The Georgia Senate passed 30-25 Wednesday the Compact for a Balanced Budget Amendment, which now awaits Georgia Governor Nathan Deal’s signature.
“I am thrilled to see Georgia take the lead to restore fiscal responsibility in Washington,” said Rep. Paulette Braddock, the lead sponsor of the legislation.
“We are excited to be passing the torch to the governor so he can fulfill his role in leading the Compact and Washington, and we look forward to governors around the country banding together to balance our federal budget,” said Rep. Andy Welch. “I look forward to Georgia partnering with other states to protect the prosperity of our citizens and our nation.”
The Compact for a Balanced Budget uses an agreement among the states called an “interstate compact” to invoke Article V of the United States Constitution in order to advance a federal balanced budget amendment. Once the Compact is passed in just two states, it will trigger the organization of a governmental body to coordinate Compact efforts throughout the country, creating a persistent institution with one objective: pass a federal balanced budget amendment within seven years.
“The innovative reform is the sheet music that orchestrates a symphony of state motions and federal responses, folding hundreds of legislative steps into one simple, laser-focused piece of legislation,” said Nick Dranias, Goldwater Institute Constitutional Policy Director who led the drafting of the Compact for a Balanced Budget Amendment.
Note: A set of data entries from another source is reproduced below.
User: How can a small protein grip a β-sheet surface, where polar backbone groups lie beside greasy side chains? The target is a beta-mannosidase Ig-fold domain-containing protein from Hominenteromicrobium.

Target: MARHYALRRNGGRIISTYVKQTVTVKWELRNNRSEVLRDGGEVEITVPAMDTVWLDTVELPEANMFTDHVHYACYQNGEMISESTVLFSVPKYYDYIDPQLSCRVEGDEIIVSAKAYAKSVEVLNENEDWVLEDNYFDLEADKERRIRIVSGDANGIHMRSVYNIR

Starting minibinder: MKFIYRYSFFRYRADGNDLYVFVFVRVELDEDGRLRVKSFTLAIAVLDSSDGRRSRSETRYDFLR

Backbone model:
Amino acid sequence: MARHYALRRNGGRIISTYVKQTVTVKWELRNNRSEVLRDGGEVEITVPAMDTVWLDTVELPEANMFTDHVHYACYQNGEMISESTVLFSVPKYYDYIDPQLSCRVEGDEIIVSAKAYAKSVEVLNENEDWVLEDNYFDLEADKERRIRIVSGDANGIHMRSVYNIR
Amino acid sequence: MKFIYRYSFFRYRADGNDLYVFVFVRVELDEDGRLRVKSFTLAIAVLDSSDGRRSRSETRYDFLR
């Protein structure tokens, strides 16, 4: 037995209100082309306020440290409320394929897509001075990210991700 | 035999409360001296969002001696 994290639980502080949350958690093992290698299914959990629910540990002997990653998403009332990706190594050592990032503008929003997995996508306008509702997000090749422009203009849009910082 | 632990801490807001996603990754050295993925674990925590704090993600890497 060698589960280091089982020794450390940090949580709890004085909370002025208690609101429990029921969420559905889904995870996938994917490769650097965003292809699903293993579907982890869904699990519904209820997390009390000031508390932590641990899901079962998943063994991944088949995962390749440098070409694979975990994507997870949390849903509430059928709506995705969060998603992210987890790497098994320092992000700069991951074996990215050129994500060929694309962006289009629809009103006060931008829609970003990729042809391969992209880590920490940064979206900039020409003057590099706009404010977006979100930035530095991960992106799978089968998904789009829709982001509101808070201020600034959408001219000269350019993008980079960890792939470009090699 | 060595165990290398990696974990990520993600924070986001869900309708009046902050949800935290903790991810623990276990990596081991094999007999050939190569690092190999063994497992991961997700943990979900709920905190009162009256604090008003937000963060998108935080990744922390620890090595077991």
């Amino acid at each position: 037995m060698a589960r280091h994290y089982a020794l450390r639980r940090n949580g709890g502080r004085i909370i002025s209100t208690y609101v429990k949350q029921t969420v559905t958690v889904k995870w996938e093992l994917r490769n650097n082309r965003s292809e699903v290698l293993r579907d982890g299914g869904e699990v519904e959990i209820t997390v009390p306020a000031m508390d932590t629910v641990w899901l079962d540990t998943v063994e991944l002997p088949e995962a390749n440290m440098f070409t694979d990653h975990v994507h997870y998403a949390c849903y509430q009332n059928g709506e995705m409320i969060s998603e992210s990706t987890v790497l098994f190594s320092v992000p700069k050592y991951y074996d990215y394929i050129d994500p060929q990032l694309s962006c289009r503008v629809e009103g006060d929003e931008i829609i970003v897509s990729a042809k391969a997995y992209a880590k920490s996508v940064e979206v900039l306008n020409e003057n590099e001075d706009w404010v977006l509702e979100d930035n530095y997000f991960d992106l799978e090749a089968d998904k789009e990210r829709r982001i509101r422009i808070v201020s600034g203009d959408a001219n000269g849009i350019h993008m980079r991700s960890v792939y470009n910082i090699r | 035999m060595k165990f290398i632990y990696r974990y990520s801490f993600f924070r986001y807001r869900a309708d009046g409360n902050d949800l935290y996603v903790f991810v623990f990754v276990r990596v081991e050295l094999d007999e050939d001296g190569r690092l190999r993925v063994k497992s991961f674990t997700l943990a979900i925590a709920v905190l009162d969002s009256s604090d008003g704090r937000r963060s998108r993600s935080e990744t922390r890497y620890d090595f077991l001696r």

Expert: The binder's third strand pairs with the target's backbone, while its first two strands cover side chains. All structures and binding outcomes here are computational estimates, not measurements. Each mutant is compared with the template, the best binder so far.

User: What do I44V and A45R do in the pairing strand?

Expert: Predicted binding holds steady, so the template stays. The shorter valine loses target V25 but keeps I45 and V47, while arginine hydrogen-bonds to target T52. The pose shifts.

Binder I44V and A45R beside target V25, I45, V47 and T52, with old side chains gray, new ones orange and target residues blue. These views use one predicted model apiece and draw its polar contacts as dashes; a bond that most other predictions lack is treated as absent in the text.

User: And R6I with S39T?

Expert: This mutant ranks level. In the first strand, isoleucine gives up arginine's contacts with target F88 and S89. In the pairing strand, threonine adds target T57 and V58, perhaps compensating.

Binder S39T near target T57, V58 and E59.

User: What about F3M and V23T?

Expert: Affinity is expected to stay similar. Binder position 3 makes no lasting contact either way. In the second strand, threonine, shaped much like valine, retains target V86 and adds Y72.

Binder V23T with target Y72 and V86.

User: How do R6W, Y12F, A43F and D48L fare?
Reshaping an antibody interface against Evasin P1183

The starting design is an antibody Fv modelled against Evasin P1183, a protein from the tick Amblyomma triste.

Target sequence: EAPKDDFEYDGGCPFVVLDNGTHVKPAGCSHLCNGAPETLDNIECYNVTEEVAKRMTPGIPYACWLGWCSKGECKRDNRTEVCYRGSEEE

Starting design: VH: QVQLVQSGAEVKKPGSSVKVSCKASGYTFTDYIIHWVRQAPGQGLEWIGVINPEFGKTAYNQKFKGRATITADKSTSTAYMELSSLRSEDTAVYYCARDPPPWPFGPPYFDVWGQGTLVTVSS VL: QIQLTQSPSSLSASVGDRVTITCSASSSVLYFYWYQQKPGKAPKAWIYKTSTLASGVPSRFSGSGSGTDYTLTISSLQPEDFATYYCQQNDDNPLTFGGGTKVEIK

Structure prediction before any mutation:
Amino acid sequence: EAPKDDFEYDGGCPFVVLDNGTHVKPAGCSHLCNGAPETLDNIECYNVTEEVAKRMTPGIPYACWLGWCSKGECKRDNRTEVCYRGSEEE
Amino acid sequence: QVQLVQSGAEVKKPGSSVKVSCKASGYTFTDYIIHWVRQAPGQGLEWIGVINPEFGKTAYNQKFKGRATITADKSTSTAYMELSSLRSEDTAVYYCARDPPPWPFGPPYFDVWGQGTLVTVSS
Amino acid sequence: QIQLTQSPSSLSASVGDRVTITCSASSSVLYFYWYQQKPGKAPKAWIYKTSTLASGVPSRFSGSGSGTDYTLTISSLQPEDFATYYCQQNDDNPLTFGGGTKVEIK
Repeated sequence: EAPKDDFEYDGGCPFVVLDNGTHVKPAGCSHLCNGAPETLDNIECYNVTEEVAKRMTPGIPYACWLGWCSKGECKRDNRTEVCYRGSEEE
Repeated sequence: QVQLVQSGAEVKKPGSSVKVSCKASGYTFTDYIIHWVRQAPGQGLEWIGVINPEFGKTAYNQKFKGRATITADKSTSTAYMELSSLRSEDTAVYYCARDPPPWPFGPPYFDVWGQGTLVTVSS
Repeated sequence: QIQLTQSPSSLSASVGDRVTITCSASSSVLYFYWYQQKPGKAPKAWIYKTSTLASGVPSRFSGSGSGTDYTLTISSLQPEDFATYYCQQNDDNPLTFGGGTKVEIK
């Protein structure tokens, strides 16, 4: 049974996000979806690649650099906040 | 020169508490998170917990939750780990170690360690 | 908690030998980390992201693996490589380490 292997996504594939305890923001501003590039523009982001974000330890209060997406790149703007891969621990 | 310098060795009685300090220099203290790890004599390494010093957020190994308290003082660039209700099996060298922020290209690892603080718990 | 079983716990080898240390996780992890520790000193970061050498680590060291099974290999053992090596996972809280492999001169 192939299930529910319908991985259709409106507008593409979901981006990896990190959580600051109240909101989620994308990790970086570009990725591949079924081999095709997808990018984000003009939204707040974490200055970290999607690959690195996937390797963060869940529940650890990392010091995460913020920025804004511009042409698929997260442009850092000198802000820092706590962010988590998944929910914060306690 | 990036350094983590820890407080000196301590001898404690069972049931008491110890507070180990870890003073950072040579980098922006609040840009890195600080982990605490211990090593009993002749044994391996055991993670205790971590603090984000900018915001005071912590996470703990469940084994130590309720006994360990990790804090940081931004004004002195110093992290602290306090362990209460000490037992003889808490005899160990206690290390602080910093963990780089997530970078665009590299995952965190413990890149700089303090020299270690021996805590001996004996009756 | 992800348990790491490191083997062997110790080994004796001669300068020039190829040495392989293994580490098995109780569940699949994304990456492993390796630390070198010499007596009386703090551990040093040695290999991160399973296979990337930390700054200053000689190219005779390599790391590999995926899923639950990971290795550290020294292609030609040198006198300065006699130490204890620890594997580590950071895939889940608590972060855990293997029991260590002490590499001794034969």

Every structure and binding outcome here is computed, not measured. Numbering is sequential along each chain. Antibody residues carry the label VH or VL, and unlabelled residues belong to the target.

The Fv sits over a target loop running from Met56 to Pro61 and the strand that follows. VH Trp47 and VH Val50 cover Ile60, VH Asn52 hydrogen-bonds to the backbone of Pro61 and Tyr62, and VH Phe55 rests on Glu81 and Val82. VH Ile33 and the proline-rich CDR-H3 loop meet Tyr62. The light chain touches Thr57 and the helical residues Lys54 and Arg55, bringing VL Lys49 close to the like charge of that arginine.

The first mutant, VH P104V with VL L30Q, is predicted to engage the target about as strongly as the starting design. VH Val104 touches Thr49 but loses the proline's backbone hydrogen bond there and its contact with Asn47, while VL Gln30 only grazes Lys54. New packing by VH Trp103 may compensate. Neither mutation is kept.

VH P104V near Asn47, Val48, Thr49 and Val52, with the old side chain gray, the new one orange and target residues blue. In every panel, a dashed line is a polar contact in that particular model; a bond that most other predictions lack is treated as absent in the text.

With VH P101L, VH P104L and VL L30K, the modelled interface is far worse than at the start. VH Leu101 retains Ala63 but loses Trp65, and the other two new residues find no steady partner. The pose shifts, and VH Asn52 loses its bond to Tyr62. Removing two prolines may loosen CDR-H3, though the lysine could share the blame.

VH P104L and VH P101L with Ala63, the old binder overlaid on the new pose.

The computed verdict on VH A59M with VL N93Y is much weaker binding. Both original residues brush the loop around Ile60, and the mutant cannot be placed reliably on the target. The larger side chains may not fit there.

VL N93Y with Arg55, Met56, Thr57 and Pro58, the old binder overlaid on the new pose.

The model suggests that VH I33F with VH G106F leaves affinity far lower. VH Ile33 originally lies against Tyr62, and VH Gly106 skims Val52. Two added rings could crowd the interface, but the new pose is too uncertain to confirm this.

The Compact approach transforms the otherwise cumbersome state-initiated amendment process under Article V into a “turn-key” operation, empowering the states to agree in advance to all elements of the amendment process that states control under Article V in a single enactment that can be passed in a single session.
38 states would need to pass the Compact in order to approve the proposed balanced budget amendment, which could in turn by approved by a simple-majority congressional resolution.
Previous attempts at state-initiated balanced budget amendment conventions have encountered roadblocks amongst those who fear the possibility of a “runaway convention,” the scenario in which other key provisions of the U.S. Constitution could be repealed or additional provisions could be added. The Compact for a Balanced Budget Amendment addresses this concern by compelling all member state delegates to follow convention rules that limit the convention agenda to an up or down vote of the balanced budget amendment and to return home if those rules fail to hold.
“I am proud that Georgia has led the way in helping to restore fiscal responsibility to our nation,” said co-sponsor Sen. Hunter Hill, echoing Rep. Braddock’s sentiments. “I look forward to other states joining us in this effort.”
Georgia is just one state where the Compact for a Balanced Budget Amendment is moving ahead. The Arizona House passed an identical measure last week and will be considered by a state senate committee Thursday. In Alaska, House members will consider the reform this week. Additional states are expected to take up the reform this year.